Schaumann: Ich habe aufmerksam Studien über die Auswirkungen des Klimawandels auf Gletscher verfolgt. Die Frage nach dem ökonomischen Schaden blieb meist unberücksichtigt. Auf den ersten Blick hat ein Gletscher keinen Geldwert, da er nicht auf freien Märkten gehandelt wird, aber es besteht ein Wert und dieser lässt sich auch abschätzen.
OÖN: Was erhoffen Sie sich durch Ihre Arbeit?
Schaumann: Die Studie soll zum Problembewusstsein beitragen, dass alle Ökosysteme einen monetären Wert haben, die bei Entscheidungen über Eingriffe berücksichtigt werden sollten.
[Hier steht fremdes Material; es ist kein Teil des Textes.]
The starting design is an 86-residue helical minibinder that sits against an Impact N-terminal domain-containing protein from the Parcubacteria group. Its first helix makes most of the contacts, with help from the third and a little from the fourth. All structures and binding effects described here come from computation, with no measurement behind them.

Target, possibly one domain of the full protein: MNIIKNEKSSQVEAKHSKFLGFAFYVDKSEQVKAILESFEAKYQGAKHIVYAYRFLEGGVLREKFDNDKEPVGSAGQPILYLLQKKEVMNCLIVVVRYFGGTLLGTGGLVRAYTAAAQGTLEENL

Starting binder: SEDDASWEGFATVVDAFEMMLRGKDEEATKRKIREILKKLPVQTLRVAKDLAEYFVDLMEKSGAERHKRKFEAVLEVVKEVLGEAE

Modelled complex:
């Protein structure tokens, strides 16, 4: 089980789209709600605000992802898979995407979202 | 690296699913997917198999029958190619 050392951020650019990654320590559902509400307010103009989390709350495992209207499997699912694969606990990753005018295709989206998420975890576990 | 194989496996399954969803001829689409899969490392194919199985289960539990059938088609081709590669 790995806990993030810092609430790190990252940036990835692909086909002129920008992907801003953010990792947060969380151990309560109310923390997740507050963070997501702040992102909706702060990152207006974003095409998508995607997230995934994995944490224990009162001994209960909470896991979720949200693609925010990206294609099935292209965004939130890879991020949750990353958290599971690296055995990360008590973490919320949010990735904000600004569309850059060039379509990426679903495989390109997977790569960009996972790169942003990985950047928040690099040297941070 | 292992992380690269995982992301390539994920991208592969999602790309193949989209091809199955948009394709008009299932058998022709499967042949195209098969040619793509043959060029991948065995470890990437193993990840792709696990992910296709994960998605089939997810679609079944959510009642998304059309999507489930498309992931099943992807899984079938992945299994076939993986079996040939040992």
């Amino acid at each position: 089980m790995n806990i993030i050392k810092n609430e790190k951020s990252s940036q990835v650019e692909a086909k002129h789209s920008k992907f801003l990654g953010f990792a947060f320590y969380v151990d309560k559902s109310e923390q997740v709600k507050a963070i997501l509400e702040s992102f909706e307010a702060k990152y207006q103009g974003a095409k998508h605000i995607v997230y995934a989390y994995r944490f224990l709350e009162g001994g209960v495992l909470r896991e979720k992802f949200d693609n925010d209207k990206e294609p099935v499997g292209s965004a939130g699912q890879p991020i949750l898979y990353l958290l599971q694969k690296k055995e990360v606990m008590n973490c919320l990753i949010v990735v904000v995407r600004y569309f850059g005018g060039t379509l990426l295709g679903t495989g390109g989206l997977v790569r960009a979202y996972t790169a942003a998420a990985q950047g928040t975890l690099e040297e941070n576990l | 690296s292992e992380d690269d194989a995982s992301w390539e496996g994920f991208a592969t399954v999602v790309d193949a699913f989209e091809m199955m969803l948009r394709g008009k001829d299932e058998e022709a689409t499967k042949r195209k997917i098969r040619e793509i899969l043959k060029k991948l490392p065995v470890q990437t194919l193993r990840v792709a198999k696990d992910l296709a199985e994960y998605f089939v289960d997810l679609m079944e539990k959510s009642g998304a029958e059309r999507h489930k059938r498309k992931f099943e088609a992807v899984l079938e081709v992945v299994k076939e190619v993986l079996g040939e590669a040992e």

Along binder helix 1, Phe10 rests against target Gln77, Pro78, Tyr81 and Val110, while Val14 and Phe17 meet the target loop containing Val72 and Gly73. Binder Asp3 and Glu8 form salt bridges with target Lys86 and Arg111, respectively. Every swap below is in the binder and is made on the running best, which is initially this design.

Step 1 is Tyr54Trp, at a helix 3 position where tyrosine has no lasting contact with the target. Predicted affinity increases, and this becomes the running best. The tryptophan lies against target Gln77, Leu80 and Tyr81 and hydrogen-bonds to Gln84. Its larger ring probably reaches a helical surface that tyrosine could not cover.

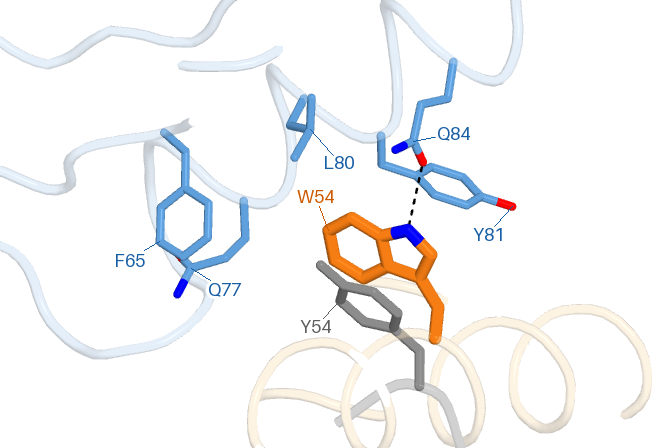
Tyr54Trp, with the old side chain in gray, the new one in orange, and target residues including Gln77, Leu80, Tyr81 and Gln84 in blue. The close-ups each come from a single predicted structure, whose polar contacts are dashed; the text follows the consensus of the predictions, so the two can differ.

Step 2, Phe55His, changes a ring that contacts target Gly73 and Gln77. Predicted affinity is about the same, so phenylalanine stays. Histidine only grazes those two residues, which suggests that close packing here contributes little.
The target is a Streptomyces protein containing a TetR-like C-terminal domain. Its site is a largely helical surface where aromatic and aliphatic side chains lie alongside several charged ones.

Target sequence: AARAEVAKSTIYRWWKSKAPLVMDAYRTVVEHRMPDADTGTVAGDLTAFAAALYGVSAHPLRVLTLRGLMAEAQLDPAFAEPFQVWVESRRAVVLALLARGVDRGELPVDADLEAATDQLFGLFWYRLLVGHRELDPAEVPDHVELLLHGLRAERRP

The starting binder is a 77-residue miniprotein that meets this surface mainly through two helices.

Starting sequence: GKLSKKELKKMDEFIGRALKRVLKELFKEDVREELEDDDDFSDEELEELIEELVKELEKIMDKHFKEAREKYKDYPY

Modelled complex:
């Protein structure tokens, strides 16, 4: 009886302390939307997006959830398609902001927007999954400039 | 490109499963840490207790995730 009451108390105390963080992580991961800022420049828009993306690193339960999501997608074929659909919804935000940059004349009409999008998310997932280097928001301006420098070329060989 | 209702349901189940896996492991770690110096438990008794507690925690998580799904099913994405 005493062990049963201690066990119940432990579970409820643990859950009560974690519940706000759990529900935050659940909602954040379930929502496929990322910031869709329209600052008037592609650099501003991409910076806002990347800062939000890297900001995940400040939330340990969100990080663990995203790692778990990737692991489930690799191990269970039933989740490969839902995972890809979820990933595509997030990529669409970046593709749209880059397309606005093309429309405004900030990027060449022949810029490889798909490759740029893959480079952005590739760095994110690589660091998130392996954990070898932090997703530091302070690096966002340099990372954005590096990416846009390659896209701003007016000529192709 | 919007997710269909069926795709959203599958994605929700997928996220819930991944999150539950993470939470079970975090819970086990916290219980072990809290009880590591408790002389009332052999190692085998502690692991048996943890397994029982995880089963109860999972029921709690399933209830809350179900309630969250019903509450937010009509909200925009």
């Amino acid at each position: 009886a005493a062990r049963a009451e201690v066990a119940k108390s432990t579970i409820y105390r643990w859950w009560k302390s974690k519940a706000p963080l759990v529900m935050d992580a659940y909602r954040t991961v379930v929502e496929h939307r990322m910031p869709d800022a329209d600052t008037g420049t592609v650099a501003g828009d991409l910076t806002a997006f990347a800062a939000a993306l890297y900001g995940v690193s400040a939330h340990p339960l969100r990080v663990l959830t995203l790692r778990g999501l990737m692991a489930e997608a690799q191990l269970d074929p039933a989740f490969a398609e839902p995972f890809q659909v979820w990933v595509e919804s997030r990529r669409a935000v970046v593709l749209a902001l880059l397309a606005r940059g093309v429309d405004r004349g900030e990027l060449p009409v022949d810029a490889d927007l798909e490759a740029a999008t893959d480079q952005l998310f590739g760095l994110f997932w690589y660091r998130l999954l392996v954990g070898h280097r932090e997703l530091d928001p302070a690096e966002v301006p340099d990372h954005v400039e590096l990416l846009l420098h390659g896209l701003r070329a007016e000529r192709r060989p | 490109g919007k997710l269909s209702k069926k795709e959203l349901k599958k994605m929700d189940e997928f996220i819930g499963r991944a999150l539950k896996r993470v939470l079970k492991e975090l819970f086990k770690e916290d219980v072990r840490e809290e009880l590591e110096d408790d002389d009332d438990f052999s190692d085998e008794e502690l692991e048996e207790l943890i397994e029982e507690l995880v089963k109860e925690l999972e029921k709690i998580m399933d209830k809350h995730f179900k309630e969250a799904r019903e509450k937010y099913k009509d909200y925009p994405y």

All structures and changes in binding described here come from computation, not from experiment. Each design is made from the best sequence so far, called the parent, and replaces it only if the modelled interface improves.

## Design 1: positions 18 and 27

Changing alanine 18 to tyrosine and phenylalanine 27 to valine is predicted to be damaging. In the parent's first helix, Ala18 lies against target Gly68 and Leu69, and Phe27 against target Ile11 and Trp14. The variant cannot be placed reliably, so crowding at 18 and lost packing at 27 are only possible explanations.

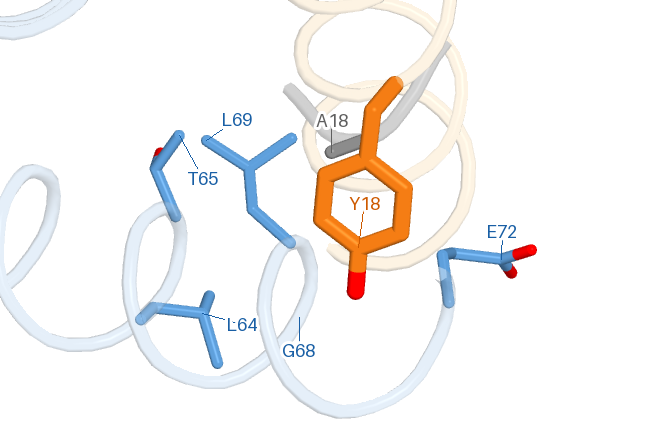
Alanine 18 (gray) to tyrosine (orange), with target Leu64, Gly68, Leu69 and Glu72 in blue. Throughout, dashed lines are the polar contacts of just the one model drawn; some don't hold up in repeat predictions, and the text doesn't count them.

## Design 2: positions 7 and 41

OÖN: Sind Sie mit den Ergebnissen Ihrer Studie zufrieden?
Schaumann: Das Ergebnis ist eine erste Annäherung an das Thema. Es gäbe noch viele spannende Fragen, etwa welchen Wert die Oberösterreicher mit dem Hallstätter Gletscher verbinden.
Hintergrund der Ausführungen ist der Hinweis auf die Wichtigkeit und gleichzeitig Sensibilität des Einsatzes von Zinsfaktoren. Die im Artikel genannten EUR 700 Mio ergeben sich bei folgenden Annahmen:
1) Der Wert des Schmelzwassers pro Jahr ergibt bei Anwendung von marktpreisbasierten Bewertungsmethoden rund EUR 2,2 Mio.
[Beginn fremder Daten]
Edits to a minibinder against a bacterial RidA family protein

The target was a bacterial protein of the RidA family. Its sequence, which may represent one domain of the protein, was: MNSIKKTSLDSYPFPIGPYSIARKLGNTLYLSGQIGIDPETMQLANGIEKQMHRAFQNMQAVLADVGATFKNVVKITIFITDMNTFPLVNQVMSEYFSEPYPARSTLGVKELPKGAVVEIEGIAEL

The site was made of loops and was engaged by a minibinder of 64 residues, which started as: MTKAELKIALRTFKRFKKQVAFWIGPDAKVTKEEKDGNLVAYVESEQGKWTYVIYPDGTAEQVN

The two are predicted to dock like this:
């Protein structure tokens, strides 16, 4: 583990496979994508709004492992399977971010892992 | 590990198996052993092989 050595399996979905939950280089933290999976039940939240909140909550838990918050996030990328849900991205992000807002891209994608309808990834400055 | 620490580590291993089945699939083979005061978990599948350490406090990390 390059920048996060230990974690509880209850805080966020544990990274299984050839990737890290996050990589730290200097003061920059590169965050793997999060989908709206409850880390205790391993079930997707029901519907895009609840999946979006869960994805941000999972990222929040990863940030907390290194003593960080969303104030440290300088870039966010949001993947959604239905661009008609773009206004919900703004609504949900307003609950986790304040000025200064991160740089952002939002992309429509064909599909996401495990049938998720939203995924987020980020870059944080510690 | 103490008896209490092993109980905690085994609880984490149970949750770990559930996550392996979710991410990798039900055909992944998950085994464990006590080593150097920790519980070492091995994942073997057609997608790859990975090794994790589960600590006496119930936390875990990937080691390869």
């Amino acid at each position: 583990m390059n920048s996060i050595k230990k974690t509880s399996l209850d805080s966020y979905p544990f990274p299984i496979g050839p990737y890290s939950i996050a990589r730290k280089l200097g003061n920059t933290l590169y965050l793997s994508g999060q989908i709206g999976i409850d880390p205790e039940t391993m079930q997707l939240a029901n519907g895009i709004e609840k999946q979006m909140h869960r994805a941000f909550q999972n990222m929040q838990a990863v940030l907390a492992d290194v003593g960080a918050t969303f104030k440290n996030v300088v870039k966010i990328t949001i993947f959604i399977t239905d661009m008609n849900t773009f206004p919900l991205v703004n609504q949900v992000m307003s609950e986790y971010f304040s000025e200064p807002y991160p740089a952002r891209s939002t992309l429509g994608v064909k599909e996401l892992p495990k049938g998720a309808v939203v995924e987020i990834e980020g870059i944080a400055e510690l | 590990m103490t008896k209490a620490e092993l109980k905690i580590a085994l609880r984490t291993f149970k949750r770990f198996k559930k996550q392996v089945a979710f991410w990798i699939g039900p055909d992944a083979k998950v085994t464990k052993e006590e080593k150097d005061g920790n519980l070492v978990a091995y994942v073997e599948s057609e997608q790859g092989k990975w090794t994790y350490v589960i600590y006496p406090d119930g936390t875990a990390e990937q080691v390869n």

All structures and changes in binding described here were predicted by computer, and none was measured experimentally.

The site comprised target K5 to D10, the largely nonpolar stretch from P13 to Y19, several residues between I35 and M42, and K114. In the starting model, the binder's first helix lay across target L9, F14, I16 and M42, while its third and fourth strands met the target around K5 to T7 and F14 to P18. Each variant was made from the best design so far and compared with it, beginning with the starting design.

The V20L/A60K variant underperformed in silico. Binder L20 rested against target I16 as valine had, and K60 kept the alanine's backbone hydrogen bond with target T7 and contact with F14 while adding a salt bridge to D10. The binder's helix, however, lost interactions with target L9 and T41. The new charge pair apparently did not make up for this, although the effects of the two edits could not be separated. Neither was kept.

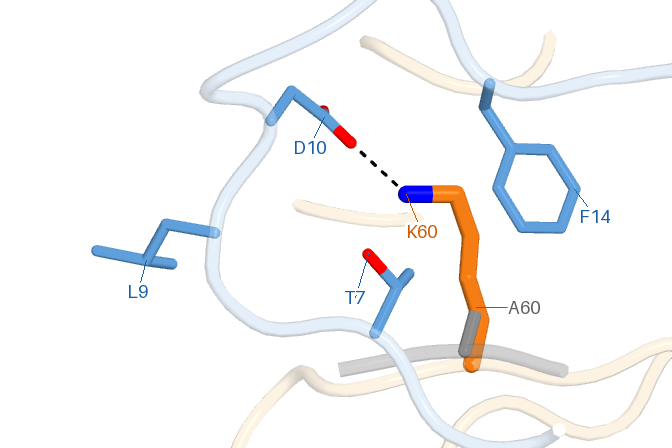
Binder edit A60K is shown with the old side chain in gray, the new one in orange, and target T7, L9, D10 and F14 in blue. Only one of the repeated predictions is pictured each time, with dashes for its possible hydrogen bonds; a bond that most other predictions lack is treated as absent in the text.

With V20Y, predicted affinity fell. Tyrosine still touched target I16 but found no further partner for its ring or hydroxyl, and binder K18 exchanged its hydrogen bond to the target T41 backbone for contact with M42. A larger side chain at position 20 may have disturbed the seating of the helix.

2) Bei gleichbleibendem Abschmelzen wäre der Gletscher in 66 Jahren verschwunden.
Nimmt man eine Preissteigerung von z.B. 4 % an, betragen die aufsummierten Jahreswerte über 66 Jahre rund EUR 700 Mio. Wie im Kommentar von Galliharry richtig dargestellt, ist dies nicht der NPV. In der Literatur besteht große Skepsis, ob für derartige Bewertungen überhaupt ein „richtiger“ Abzinsfaktor gewählt werden kann – der Hebel einer Entscheidung über den Abzinsfaktor ist jfls. enorm: Zieht man die jeweiligen Jahrespreise auf Grundlage der Preissteigerung von 4 % heran, schwankt der NPV bei Anwendung von Abzinsfaktoren zwischen 1% und 4 % zwischen EUR 450 Mio und EUR 145 Mio.
Dieser durchaus interessante Artikel beinhaltet leider einen schweren Rechenfehler: Die Berechnung, dass € 145 Mio. auf 66 Jahre aufgeteilt heute mehr als € 700 Mio. wert sind, ist gravierend falsch, da künftige Werte abgezinst und nicht aufgezinst werden müssen. Der richtige Wert liegt bei unter € 40 Mio.
Für Nichtmathematiker mit Hausverstand eine banale Erklärung. Was zählt mehr - wenn ich z.B. € 1.000 jetzt bekomme, oder erst in z.B. 30 Jahren, wo man für diese € 1.000 viel weniger als heute kaufen kann? € 900 heute sind viel mehr wert als € 1.000 in 30 Jahren. Deshalb sind künftige Werte abzuzinsen.